An isosceles triangle has sides A, B, and C with sides B and C being equal in length. If side A goes from #(1 ,4 )# to #(5 ,8 )# and the triangle's area is #27 #, what are the possible coordinates of the triangle's third corner?

1 Answer
May 29, 2018

(9.75, -0.75) or (-3.75, 12.75)


First picture side A, common to two possible isosceles triangles, from (1,4) to (5,8). By Pythagoras we see that this side has length #4sqrt(2)#.

Now draw the line perpendicular to side A which also bisects side A, up until it reaches where sides B and C of the isosceles triangle meet; this new line is the height of the triangle.

Now you will realise that the area of the triangle, 27, is equal to #1/2bh = 1/2*4sqrt(2)*h#. Solving for #h#, we see that #h = (27sqrt(2))/4#.

The final thing to note is that since this line is perpendicular to side A, which has a gradient of 1, this line has a gradient of -1. Hence, the horizontal and vertical components of the triangle connecting the midpoint of A and the other point of the isosceles triangle are equal in magnitude.

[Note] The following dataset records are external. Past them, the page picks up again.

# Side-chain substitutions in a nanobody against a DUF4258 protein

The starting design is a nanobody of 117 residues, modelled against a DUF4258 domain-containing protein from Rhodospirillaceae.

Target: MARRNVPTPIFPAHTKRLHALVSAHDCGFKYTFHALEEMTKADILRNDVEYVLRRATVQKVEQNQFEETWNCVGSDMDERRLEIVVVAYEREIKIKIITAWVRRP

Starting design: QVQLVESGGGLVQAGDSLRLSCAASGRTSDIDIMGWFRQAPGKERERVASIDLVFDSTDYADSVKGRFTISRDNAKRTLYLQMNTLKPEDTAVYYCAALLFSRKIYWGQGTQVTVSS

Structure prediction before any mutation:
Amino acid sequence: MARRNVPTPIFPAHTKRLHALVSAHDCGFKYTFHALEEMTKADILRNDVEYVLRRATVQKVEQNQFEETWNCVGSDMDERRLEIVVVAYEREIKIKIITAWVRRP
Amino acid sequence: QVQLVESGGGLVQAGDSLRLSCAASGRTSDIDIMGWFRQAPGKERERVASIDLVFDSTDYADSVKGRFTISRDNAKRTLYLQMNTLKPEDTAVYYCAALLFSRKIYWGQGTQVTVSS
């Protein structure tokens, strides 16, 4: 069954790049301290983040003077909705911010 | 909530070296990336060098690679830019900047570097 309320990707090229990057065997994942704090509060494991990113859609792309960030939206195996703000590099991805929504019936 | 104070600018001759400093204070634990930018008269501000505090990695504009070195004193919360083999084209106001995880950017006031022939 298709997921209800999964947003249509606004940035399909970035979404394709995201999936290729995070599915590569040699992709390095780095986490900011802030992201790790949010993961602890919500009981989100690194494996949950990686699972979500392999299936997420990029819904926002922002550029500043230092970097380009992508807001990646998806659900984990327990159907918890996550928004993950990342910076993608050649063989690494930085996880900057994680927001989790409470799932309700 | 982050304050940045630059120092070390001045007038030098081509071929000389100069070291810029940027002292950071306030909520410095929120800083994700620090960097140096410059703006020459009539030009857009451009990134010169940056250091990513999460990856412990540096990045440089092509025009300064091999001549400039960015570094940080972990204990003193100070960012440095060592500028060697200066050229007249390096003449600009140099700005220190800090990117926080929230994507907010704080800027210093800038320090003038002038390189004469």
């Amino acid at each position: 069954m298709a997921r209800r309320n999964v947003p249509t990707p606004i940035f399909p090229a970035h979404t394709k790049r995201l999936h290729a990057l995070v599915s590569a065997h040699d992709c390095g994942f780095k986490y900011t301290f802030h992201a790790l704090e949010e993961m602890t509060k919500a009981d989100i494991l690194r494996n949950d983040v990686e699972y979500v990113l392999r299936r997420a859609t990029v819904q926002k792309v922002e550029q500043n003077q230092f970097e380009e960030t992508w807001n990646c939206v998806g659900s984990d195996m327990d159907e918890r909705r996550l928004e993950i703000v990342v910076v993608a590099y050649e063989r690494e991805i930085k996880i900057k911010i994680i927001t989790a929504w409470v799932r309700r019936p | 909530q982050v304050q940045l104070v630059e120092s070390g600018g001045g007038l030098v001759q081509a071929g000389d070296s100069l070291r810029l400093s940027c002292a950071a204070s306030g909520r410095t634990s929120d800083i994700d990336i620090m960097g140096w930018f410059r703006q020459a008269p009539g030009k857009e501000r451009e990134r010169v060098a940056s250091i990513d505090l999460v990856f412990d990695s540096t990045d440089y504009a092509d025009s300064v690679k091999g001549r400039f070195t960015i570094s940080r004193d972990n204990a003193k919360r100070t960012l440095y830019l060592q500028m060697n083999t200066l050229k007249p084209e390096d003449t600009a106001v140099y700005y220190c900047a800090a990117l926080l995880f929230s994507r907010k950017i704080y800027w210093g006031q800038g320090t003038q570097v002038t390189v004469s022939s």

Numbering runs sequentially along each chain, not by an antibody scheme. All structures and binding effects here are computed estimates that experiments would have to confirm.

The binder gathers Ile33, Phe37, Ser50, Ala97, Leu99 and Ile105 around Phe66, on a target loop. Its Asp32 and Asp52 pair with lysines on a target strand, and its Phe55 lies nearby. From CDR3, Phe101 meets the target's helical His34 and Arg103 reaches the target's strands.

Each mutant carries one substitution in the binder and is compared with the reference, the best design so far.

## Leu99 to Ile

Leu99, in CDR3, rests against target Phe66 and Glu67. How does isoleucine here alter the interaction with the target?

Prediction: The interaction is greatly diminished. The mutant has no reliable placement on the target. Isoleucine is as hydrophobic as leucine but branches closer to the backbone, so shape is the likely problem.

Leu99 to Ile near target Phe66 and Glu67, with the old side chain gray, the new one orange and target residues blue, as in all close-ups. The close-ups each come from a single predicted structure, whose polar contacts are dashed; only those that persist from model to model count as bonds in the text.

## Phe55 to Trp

Hence we can set up the equation #sqrt(2x^2)=(27sqrt(2))/4#, which when solved gives #x=+-27/4.#

Now all that is left is to add this value of #x# to the midpoint #(3,6)# of side A, taking care with the signs, to obtain the possible coordinates of the final point.

The point of the possible triangle to the bottom right of the midpoint is #(3+27/4,6-27/4) = (9.75, -0.75)# and the point to the top left of the midpoint is #(3-27/4, 6+27/4) = (-3.75, 12.75)#, both as required.